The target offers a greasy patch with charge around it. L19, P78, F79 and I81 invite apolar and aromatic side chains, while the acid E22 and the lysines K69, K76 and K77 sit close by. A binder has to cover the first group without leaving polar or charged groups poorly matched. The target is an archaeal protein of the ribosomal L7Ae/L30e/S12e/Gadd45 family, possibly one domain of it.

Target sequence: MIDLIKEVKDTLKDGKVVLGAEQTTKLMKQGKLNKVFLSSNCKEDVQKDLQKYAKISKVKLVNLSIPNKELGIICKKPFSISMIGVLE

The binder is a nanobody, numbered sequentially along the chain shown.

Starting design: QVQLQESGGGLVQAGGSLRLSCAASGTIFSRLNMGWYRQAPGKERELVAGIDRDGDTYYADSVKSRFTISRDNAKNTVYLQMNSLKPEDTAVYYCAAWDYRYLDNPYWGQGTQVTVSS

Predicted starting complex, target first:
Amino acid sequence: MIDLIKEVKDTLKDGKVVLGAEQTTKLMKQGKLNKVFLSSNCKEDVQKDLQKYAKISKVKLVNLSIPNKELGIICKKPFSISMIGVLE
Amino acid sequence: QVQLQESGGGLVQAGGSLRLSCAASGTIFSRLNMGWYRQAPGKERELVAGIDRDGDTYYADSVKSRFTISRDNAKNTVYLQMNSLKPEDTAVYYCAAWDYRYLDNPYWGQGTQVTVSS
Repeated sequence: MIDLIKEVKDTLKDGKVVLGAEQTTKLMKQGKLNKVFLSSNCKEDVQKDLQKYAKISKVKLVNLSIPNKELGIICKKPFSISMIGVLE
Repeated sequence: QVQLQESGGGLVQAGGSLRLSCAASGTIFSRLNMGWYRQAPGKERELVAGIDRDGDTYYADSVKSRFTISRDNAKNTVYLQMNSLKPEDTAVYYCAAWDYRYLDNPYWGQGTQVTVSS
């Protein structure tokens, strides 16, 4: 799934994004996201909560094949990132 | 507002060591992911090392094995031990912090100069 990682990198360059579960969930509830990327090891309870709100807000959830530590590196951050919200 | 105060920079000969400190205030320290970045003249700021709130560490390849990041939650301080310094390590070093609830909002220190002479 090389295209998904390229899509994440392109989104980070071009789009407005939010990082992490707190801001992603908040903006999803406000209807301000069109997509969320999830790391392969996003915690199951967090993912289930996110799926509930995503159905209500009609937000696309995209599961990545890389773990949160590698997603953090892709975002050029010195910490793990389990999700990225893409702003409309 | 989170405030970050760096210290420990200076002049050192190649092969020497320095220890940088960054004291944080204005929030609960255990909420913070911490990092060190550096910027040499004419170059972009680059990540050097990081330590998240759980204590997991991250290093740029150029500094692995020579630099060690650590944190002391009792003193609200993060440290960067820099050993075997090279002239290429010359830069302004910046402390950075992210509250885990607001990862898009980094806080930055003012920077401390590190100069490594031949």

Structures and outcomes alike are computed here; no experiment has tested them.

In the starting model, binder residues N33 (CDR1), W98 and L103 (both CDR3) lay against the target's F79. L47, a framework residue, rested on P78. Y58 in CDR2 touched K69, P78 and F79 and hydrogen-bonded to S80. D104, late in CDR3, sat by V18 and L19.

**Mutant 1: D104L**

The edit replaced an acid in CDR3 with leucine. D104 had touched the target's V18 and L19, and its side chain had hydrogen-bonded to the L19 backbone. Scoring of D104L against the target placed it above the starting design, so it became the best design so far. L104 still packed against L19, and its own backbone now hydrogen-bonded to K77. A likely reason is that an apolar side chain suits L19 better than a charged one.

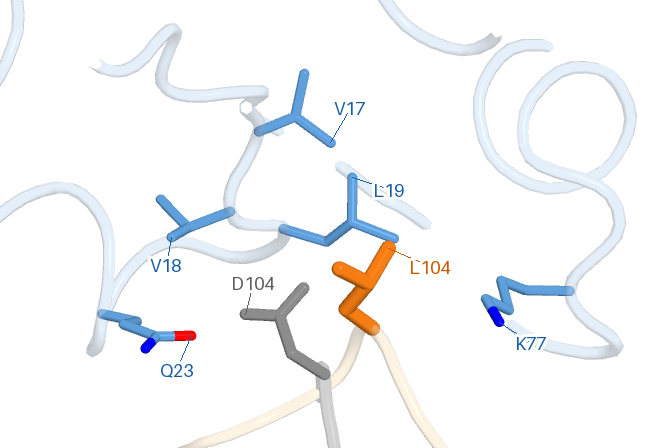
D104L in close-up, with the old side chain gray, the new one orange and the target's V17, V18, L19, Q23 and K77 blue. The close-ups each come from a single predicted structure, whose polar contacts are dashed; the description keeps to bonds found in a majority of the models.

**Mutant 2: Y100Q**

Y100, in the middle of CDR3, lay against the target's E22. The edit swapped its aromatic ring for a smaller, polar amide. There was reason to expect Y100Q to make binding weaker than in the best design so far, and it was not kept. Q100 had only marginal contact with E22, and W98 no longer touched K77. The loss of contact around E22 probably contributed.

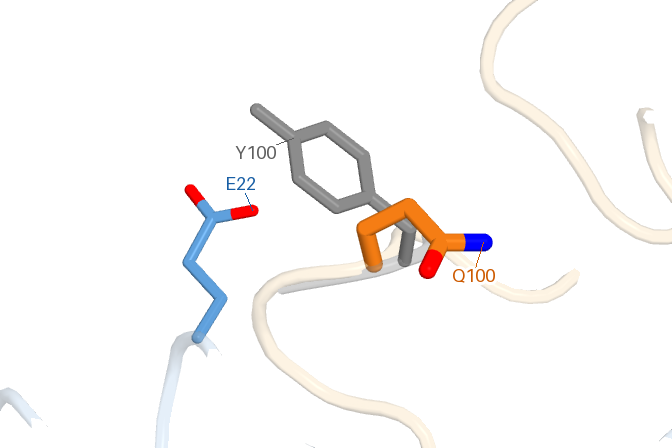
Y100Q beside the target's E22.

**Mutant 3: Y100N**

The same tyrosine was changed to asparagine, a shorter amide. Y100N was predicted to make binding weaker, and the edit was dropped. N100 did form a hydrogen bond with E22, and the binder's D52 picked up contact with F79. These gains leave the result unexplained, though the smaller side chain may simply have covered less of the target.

⁂

• REQUIRED WORK
Look through the material above for the word "QVQLQESGGGLVQAGGSLRLSCAASGTIFSRLNMGWYRQAPGKERELVAGIDRDGDTYYADSVKSRFTISRDNAKNTVYLQMNSLKPEDTAVYYCAAWDYRYLDNPYWGQGTQVTVSS" and copy every line that has it.

• EXERCISE OUTPUT
Starting design: QVQLQESGGGLVQAGGSLRLSCAASGTIFSRLNMGWYRQAPGKERELVAGIDRDGDTYYADSVKSRFTISRDNAKNTVYLQMNSLKPEDTAVYYCAAWDYRYLDNPYWGQGTQVTVSS
Amino acid sequence: QVQLQESGGGLVQAGGSLRLSCAASGTIFSRLNMGWYRQAPGKERELVAGIDRDGDTYYADSVKSRFTISRDNAKNTVYLQMNSLKPEDTAVYYCAAWDYRYLDNPYWGQGTQVTVSS
Repeated sequence: QVQLQESGGGLVQAGGSLRLSCAASGTIFSRLNMGWYRQAPGKERELVAGIDRDGDTYYADSVKSRFTISRDNAKNTVYLQMNSLKPEDTAVYYCAAWDYRYLDNPYWGQGTQVTVSS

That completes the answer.